A. Upper panel: Puff application of NMDA (100 µM, 200 ms) had no effect on inward currents in small DRG neurons from naïve or CCI rats. Bar indicates the duration of drug application. Lower panel: Statistical analysis showed no differences in inward currents induced by NMDA between CCI and naïve rats. B. Population analysis showed that the percentage of the NMDA-responsive neurons increased after CCI. C. Upper panel: Example of KA-induced (100 µM, 200 ms) increases in inward currents in CCI DRGs. Bar indicates the duration of drug application. Lower panel: Statistical analysis showed that KA induced a significantly larger response in CCI group compared with naïve. D. Population analysis showed that the percentage of the KA-responsive neurons did not change significantly after CCI. Numbers in each column represents recorded neurons. Mean ± SEM, * p<0.05.
Figure 4.
CCI of sciatic nerve increased responses to DHPG in small diameter neurons.
A. Upper panel: Example of DHPG-induced (100 µM, 200 ms) increases in currents in CCI vs. naïve DRGs. Bar indicates the duration of drug application. Lower panel: Statistical analysis showed that DHPG induced a much bigger response in CCI group compared with naïve. B. Population analysis showed that the percentage of DHPG-responsive neurons increased after CCI. C. Western blot analysis showed increased mGluR1 expression (normalized membrane/normalized total protein) in naïve and CCI DRGs. D. Western blot analysis showing that the expression of mGluR5 subunit in the membrane did not change significantly after CCI, compared to the naïve group. Numbers in each column represents recorded neurons. Mean ± SEM, * p<0.05, **p<0.01.
Figure 5.
The effect of DHPG incubation on responses to AMPA, NMDA and KA in small diameter neurons.

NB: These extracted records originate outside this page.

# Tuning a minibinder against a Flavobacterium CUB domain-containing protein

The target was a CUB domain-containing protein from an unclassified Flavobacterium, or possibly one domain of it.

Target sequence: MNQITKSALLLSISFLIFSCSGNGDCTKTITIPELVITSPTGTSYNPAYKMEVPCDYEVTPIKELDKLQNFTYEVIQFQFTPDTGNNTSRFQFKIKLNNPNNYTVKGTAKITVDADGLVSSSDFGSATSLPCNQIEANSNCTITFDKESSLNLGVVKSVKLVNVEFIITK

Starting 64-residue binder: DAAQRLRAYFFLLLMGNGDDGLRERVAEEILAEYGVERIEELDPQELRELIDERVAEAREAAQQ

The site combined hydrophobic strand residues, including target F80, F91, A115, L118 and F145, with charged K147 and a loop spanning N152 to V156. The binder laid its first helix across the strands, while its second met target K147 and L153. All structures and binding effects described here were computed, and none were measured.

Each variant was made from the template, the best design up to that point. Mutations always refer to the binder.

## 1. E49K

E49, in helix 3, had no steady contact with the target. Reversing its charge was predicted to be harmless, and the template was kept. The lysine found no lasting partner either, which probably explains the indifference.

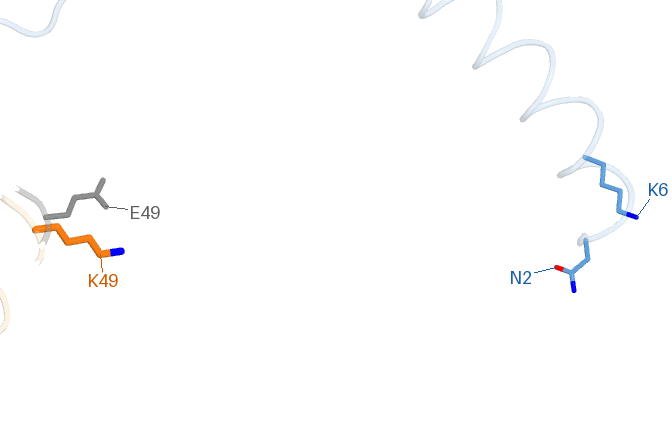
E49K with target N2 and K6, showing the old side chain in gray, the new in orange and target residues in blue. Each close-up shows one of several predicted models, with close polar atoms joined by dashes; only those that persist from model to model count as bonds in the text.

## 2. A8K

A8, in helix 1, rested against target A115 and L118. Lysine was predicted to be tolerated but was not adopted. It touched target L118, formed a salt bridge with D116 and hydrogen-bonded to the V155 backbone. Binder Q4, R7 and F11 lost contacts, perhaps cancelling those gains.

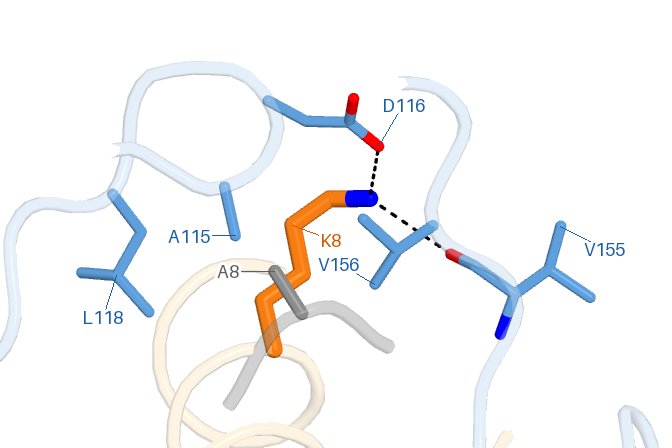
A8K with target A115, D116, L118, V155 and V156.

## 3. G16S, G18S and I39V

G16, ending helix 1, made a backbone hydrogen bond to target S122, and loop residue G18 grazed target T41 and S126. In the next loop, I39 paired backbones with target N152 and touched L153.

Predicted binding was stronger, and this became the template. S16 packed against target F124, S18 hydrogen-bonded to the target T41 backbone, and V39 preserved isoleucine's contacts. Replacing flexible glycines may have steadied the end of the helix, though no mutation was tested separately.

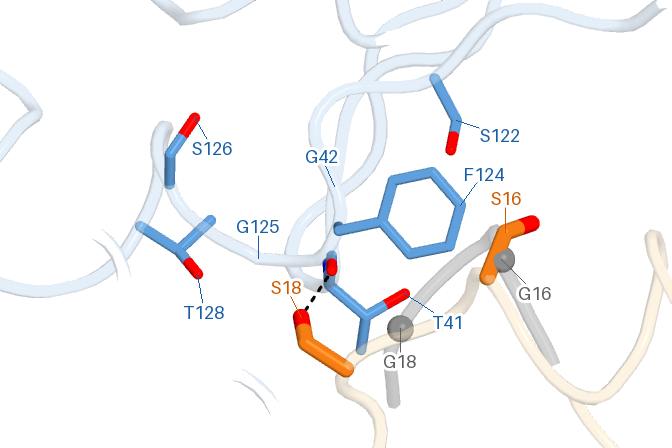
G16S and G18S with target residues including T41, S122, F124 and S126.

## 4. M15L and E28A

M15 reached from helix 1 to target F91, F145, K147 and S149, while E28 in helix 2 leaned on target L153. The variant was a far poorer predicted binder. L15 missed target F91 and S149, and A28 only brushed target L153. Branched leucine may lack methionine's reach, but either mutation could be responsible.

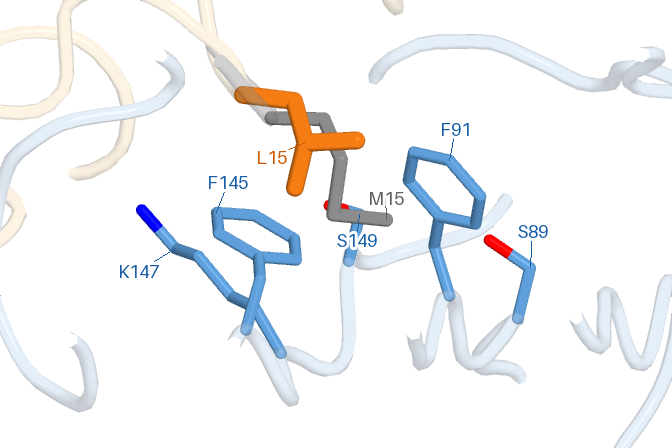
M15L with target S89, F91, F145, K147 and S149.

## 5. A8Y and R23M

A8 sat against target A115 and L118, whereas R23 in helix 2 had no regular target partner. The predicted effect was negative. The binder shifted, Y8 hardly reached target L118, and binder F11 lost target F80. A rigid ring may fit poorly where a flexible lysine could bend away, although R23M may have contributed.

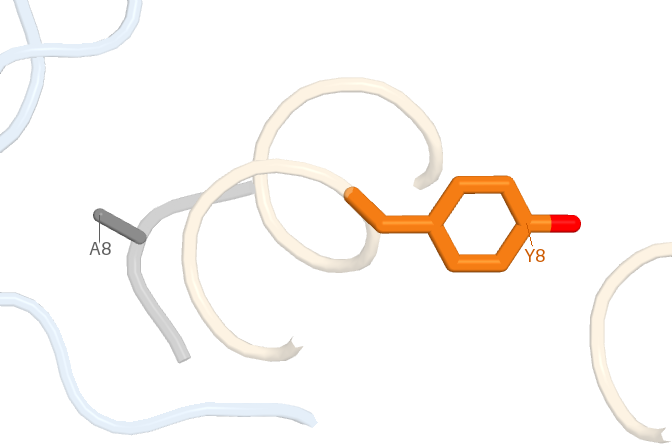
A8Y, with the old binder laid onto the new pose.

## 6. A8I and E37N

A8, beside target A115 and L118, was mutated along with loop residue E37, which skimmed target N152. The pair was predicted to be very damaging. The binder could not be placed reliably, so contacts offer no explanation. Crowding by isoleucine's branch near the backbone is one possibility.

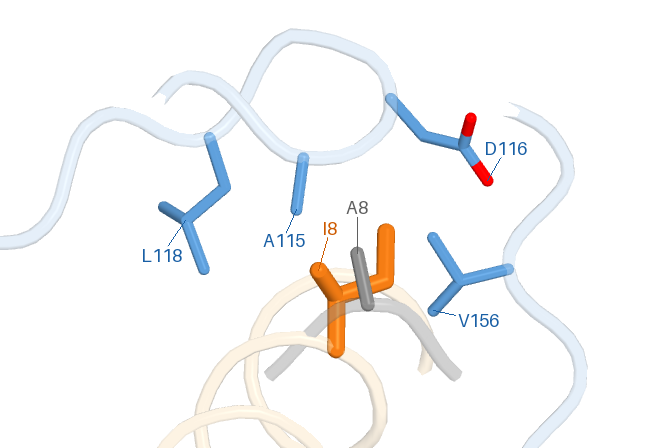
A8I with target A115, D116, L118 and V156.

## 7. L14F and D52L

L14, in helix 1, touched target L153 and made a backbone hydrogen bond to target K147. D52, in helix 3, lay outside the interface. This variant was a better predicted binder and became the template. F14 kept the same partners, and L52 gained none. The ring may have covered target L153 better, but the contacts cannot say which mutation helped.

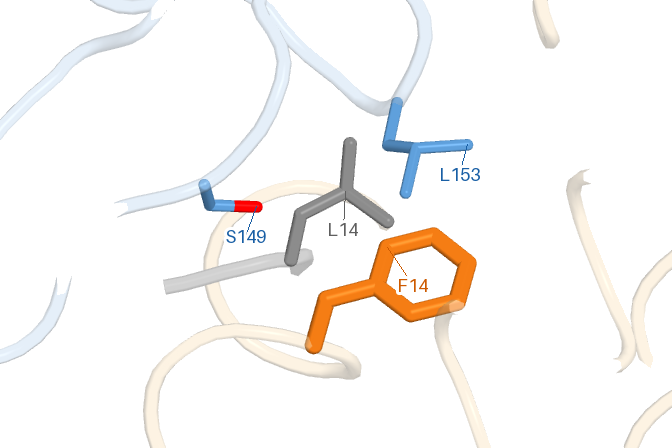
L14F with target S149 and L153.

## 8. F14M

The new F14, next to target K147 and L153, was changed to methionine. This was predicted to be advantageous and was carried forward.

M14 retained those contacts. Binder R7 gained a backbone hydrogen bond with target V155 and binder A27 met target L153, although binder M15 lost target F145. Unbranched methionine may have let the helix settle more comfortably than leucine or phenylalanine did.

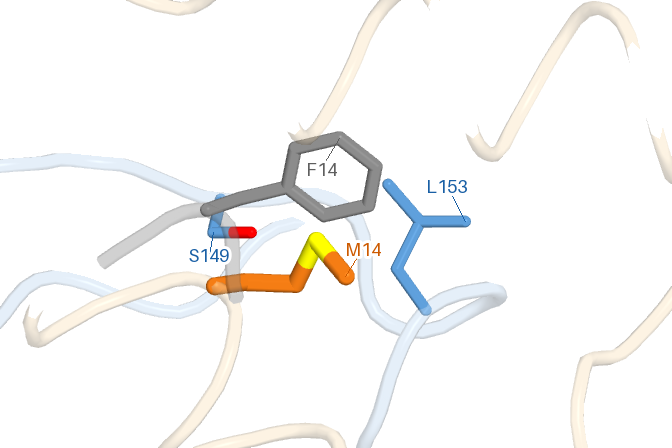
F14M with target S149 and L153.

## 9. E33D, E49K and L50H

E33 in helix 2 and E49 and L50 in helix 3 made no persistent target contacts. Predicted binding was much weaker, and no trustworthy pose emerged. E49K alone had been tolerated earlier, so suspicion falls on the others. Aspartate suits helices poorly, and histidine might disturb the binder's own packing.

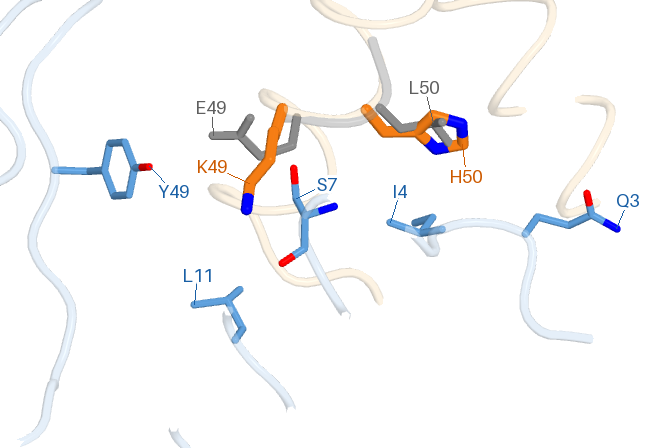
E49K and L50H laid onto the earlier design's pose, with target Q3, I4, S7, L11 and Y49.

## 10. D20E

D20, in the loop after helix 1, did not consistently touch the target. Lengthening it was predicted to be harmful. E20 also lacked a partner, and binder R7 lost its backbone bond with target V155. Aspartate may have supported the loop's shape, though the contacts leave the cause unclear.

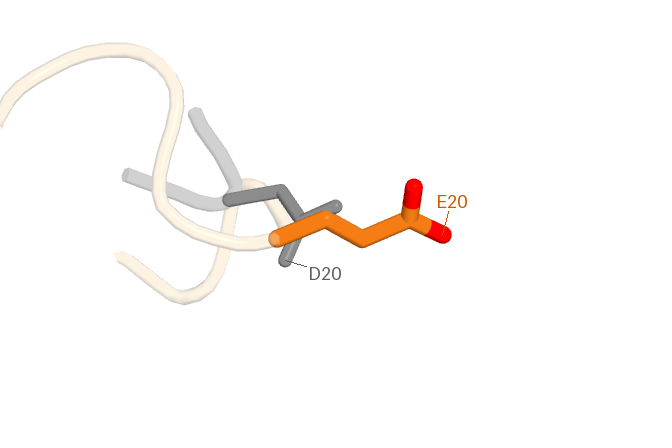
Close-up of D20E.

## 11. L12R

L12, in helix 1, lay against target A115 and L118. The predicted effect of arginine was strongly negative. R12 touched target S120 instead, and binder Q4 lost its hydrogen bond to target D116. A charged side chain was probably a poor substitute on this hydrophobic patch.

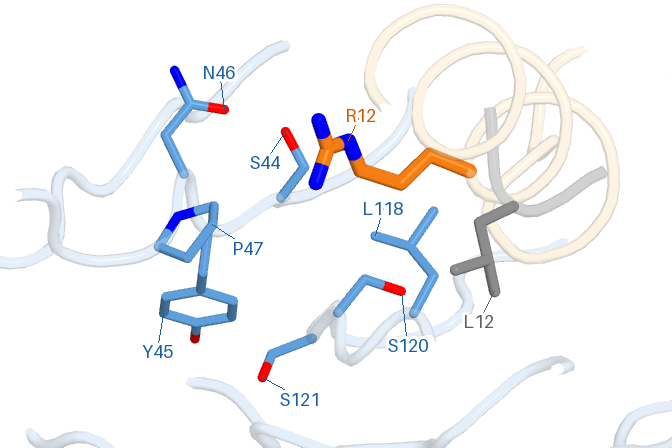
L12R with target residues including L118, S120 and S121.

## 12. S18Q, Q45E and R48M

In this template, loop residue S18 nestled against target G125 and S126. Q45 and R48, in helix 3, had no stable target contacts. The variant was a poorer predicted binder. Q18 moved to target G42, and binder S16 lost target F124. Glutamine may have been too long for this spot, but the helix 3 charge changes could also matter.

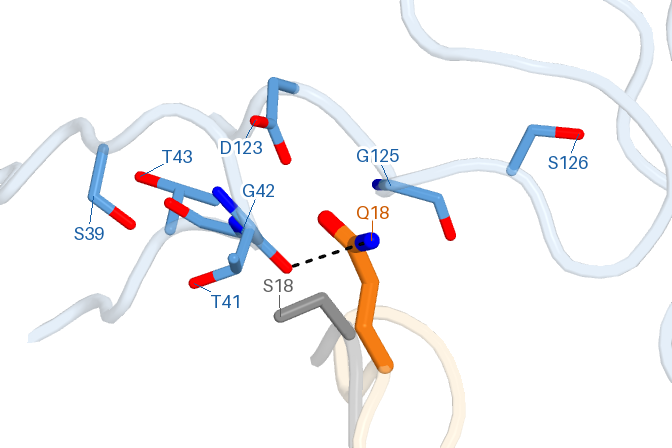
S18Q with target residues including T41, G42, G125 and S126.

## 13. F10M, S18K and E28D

A. Incubation with 50 µM DHPG for 2 hours reduced AMPA-induced (100 µM) inward currents in small diameter neurons in both naïve and CCI groups. B. Incubation with 50 µM DHPG for 2 hours reduced NMDA-induced (100 µM) inward currents in small diameter neurons in both naïve and CCI groups. C. Incubation with 50 µM DHPG for 2 hours increased KA-induced (100 µM) inward currents in small diameter neurons in the naïve group, but had no effect on KA-induced currents in the CCI group. Numbers in each column represents recorded neurons. Mean ± SEM, * p<0.05, **p<0.01.